What is the personality type of Nationalism? Which MBTI personality type best fits? Personality type for Nationalism from Schools Of Philosophy and what is the personality traits.
Nationalism personality type is ISTJ, as are 91 percent of the people in the world who live in these countries,” according to a 2009 study. “What makes this type of person so comfortable with their country? What draws them to the same nation in other countries?”
An ISTJ is most comfortable in a society that shares their values and holds the same principles, says Deborah Gordon, a professor of psychology and neuroscience at the University of California Davis.
“They have a strong sense of social order,” Gordon said. “In fact, they might feel that their own personal values are being violated by someone who doesn’t share those values.”
When an ISTJ is confronted by such a situation, she said, “they will see it as a violation of their own personal values and principles and they will want to defend those principles.”
A special kind of challenge for an ISTJ is when the society he or she lives in has a system in place that is not fair, Gordon said.
“So we have a group of people living in the same area, and one group has a system that is not fair and fair,” she said.

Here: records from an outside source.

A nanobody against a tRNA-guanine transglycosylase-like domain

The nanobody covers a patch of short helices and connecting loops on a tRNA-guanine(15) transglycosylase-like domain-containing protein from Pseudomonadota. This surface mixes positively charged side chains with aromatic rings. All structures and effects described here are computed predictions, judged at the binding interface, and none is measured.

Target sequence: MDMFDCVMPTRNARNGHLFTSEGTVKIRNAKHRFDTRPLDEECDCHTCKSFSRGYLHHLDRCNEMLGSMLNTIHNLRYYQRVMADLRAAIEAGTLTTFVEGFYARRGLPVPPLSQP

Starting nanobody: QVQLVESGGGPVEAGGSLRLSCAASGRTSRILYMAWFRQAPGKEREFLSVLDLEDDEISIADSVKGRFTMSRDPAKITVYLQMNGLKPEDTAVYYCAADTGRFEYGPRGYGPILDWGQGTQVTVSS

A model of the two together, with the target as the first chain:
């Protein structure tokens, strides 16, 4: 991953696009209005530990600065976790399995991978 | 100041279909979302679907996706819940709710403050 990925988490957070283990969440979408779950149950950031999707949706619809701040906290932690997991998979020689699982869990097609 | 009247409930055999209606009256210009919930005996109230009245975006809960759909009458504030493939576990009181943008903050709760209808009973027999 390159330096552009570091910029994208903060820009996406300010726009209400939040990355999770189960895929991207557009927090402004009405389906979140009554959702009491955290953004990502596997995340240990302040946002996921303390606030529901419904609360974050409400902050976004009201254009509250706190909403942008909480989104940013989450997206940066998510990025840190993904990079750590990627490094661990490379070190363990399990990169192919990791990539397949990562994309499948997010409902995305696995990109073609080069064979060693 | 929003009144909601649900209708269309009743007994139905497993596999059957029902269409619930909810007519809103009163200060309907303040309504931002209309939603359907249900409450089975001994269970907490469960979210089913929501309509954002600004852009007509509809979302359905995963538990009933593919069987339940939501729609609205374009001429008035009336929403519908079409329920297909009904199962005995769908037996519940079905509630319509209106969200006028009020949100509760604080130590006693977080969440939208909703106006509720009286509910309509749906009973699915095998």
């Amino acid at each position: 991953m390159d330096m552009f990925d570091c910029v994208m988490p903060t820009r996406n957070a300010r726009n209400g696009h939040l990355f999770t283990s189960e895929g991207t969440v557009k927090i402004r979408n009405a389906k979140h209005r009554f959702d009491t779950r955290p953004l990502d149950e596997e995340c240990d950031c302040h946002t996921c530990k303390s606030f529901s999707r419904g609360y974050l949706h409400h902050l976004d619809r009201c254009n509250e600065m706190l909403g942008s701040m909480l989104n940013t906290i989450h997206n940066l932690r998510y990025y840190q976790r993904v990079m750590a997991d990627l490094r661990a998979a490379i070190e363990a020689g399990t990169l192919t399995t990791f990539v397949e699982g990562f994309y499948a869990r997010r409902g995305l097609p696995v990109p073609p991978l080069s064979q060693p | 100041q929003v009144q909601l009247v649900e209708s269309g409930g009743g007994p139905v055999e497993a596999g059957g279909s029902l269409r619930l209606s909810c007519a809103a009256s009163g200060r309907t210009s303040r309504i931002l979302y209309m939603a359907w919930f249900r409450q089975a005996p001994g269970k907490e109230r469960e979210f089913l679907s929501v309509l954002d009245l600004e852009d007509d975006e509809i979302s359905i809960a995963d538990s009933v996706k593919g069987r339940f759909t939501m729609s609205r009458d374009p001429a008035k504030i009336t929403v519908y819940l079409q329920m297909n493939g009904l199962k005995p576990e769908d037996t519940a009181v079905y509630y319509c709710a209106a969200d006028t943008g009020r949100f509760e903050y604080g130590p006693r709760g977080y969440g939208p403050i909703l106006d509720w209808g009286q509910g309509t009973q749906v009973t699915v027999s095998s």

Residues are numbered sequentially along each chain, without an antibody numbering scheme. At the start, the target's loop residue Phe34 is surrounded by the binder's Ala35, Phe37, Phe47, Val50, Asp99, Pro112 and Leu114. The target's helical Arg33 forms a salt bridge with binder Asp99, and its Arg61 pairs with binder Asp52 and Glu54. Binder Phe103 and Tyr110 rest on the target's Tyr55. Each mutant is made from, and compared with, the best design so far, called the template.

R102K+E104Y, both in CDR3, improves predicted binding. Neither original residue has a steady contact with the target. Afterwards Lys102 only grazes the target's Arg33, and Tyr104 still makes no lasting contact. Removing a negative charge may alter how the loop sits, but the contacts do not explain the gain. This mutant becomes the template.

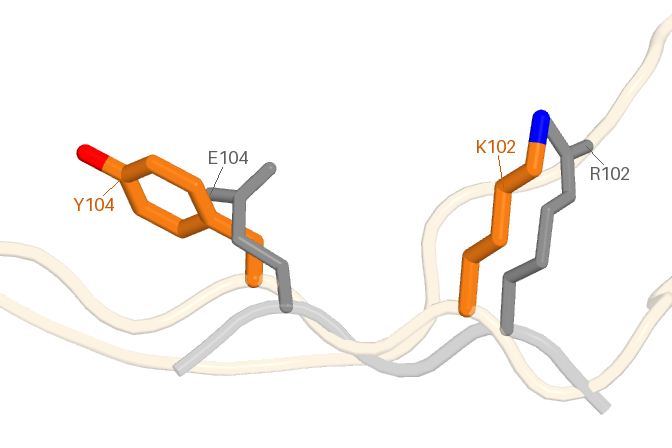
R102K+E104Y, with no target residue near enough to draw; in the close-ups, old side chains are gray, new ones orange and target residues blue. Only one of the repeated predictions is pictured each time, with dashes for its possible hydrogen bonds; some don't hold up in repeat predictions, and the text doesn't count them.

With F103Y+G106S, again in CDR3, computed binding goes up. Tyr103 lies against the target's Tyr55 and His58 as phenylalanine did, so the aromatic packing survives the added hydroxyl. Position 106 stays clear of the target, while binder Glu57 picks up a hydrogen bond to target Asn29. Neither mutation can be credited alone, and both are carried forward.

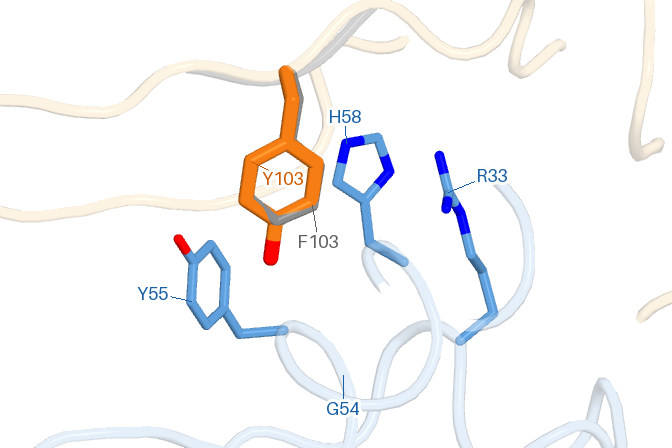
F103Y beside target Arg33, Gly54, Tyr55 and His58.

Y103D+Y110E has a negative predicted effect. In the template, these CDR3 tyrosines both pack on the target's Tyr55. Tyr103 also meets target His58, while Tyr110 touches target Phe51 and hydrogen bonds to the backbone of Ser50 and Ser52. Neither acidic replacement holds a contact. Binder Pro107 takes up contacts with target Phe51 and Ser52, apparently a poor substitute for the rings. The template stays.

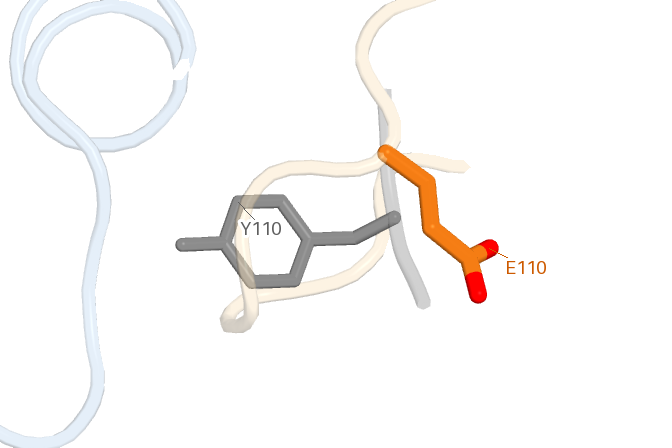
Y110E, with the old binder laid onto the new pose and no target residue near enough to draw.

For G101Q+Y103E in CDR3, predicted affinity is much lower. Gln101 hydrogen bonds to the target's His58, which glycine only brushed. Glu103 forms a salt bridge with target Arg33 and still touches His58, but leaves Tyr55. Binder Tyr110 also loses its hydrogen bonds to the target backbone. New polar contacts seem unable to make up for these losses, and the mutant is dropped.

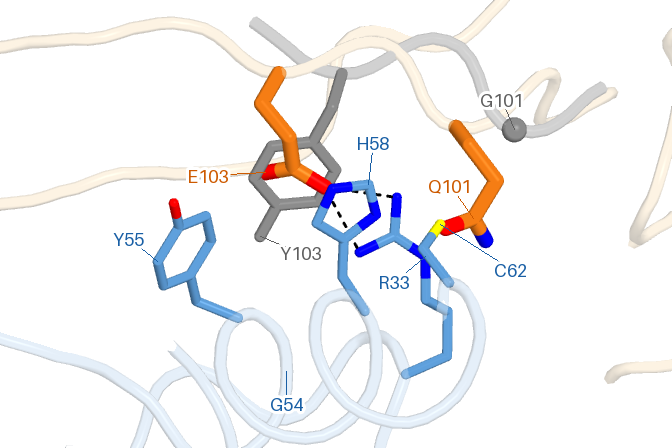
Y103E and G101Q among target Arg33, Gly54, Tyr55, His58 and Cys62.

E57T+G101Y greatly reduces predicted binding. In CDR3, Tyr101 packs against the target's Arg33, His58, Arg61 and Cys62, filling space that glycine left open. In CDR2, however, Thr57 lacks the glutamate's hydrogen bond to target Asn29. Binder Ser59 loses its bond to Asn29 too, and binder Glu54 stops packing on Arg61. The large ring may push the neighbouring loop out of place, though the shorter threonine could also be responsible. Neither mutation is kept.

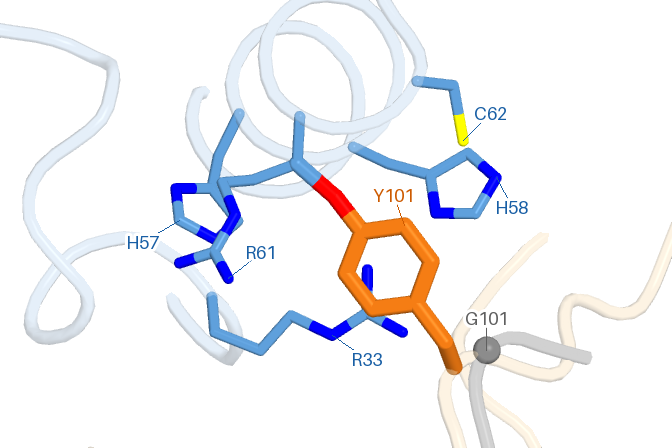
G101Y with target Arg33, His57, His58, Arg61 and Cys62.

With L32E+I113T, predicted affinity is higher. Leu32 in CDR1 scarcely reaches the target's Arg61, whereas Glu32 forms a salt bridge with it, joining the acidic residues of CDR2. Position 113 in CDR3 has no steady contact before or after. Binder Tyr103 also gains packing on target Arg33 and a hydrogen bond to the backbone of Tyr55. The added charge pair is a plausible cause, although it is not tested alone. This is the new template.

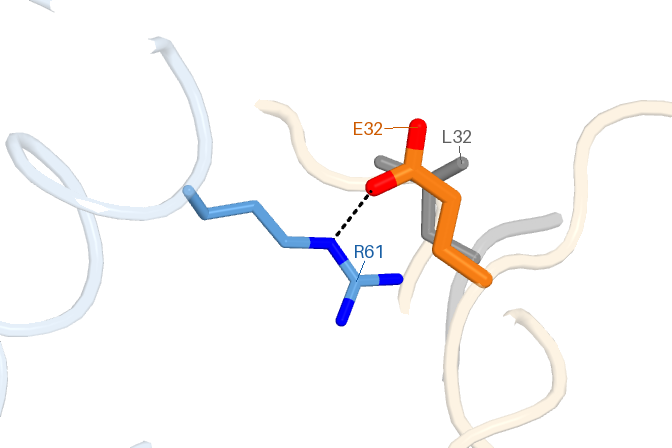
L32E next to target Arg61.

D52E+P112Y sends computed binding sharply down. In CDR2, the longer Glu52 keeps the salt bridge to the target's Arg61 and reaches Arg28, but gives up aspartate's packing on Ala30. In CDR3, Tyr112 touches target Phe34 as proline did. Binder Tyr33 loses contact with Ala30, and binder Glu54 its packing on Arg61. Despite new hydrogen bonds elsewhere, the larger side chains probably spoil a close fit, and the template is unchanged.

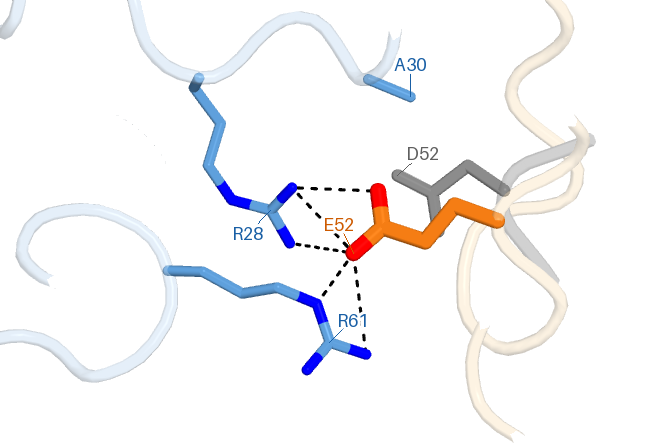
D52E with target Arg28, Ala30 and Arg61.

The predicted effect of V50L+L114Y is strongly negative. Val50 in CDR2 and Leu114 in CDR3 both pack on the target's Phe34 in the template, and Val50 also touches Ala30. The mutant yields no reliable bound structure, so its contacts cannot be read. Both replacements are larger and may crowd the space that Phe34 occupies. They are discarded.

Nationalism is an idea and movement that holds that the nation should be congruent with the state.[1][2] As a movement, nationalism tends to promote the interests of a particular nation (as in a group of people),[3] especially with the aim of gaining and maintaining the nation's sovereignty (self-governance) over its homeland. Nationalism holds that each nation should govern itself, free from outside interference (self-determination), that a nation is a natural and ideal basis for a polity[4] and that the nation is the only rightful source of political power (popular sovereignty).[3][5] It further aims to build and maintain a single national identity, based on shared social characteristics of culture, ethnicity, geographic location, language, politics (or the government), religion, traditions and belief in a shared singular history,[6][7] and to promote national unity or solidarity.[3]